科学发现或者通过对事实的观察而证明的理论,对难免犯错误的人类来说,正是对早已存在的真理的再次揭示。它们不可能对整个宇宙的创造者、万能的造物主的地位产生负面影响。科学家发现或揭示的关于自然世界的新信息,在创新理论上应该是相互关联的。每一个理论经过后来的观察,得到异常严格的验证,并补充证据,正确的被接受,错误的被摈弃。这就是揭示真理的过程。
数百万遥远星系的存在、物种进化以及宇宙大爆炸学说,不能因为《圣经》没有描述而拒绝接受,也不能因为相信这些而怀疑造物主。上帝赐予我们令人兴奋的机会,让我们学习和探索;上帝从未期望《圣经》能够包罗万象,描述整个自然世界,也不期望科学发现成为我们基督教信仰必需的基础。

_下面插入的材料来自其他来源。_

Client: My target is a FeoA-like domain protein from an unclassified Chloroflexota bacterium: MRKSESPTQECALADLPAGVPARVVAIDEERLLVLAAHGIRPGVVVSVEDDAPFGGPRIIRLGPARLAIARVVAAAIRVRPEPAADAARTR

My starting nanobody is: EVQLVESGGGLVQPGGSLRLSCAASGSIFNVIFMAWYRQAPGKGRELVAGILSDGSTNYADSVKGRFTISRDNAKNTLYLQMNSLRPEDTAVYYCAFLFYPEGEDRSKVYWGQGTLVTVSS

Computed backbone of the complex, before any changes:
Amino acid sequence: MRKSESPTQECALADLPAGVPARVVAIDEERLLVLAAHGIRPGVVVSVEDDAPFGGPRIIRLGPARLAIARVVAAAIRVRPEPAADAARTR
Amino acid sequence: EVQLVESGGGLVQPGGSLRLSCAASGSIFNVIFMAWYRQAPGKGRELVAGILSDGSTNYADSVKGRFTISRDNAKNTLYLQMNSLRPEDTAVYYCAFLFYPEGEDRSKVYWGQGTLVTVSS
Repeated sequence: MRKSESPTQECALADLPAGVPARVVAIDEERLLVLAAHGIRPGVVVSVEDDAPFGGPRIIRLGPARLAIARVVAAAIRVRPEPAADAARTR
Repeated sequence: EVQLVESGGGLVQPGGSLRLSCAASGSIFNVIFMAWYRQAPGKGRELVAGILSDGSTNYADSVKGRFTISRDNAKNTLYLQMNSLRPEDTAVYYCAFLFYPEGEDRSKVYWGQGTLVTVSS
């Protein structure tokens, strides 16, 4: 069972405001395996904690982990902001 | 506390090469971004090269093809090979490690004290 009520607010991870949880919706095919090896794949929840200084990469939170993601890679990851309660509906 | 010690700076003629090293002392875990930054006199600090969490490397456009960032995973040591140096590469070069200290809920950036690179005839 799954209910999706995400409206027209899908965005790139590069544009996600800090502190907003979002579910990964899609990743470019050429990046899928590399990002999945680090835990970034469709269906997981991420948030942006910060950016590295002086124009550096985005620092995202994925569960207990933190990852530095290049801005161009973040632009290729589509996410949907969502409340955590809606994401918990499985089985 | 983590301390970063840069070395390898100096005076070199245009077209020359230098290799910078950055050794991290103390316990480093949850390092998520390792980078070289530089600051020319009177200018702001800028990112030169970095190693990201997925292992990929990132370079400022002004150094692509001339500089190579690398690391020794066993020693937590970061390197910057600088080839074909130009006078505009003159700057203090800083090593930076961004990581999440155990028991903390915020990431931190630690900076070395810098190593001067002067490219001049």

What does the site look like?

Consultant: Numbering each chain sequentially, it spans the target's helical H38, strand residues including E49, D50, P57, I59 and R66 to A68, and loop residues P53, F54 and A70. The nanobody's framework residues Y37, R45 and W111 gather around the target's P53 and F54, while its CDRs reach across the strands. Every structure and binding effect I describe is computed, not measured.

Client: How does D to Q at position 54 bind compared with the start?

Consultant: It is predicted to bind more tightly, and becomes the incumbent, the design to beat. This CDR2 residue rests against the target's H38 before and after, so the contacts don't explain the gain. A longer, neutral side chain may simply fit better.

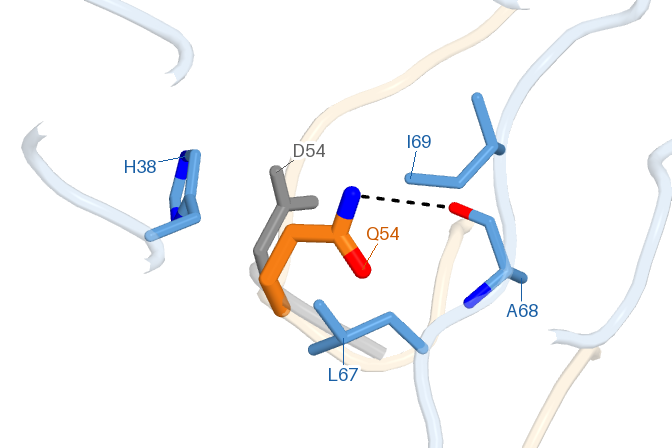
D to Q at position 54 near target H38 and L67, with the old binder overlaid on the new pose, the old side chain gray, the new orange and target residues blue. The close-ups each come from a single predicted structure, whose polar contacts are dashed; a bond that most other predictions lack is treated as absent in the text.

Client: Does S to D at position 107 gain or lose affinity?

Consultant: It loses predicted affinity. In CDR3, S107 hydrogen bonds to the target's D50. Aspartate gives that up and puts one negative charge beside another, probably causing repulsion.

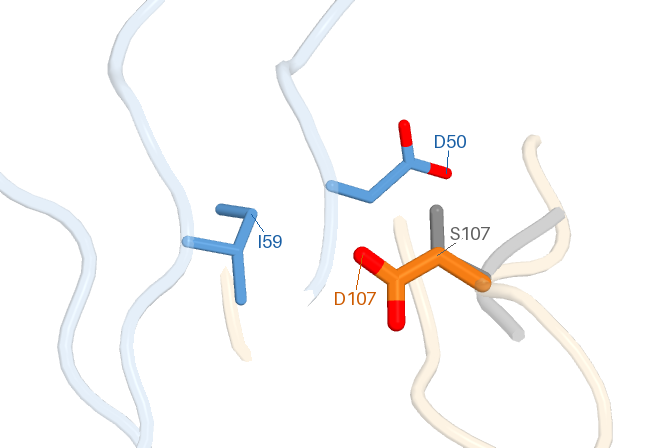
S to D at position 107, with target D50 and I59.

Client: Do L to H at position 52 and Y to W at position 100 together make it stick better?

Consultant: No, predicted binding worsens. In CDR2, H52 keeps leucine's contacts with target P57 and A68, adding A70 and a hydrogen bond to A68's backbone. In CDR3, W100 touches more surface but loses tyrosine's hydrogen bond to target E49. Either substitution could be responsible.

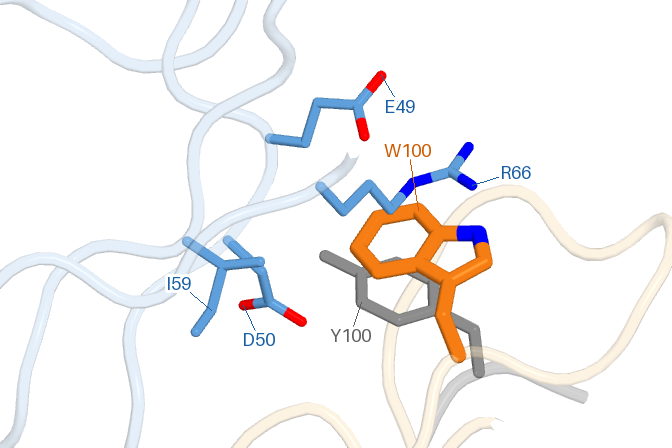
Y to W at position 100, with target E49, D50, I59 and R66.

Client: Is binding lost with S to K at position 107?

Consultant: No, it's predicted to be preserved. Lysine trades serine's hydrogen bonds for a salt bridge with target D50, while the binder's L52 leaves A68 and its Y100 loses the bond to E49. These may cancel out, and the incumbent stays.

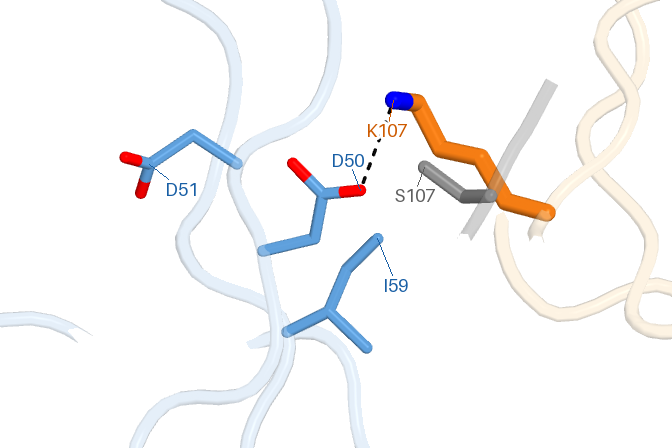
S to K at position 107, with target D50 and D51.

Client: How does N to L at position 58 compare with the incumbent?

我最喜欢的科学题材作家之一是斯蒂芬·杰·古尔德,我常与他保持联系。1989年,他写了《神奇的生命:布尔吉斯页岩与历史属性》一书,我认为这是他所有的著作中最有趣的书。尽管他的某些论点后来引起古生物学家的争议,但他对五亿年前从气候巨变中演化而来的奇妙生物的描述,栩栩如生,令我陶醉。他形容这些生物的演化就像一盘磁带通过录音机,最终形成杂乱无章的录音。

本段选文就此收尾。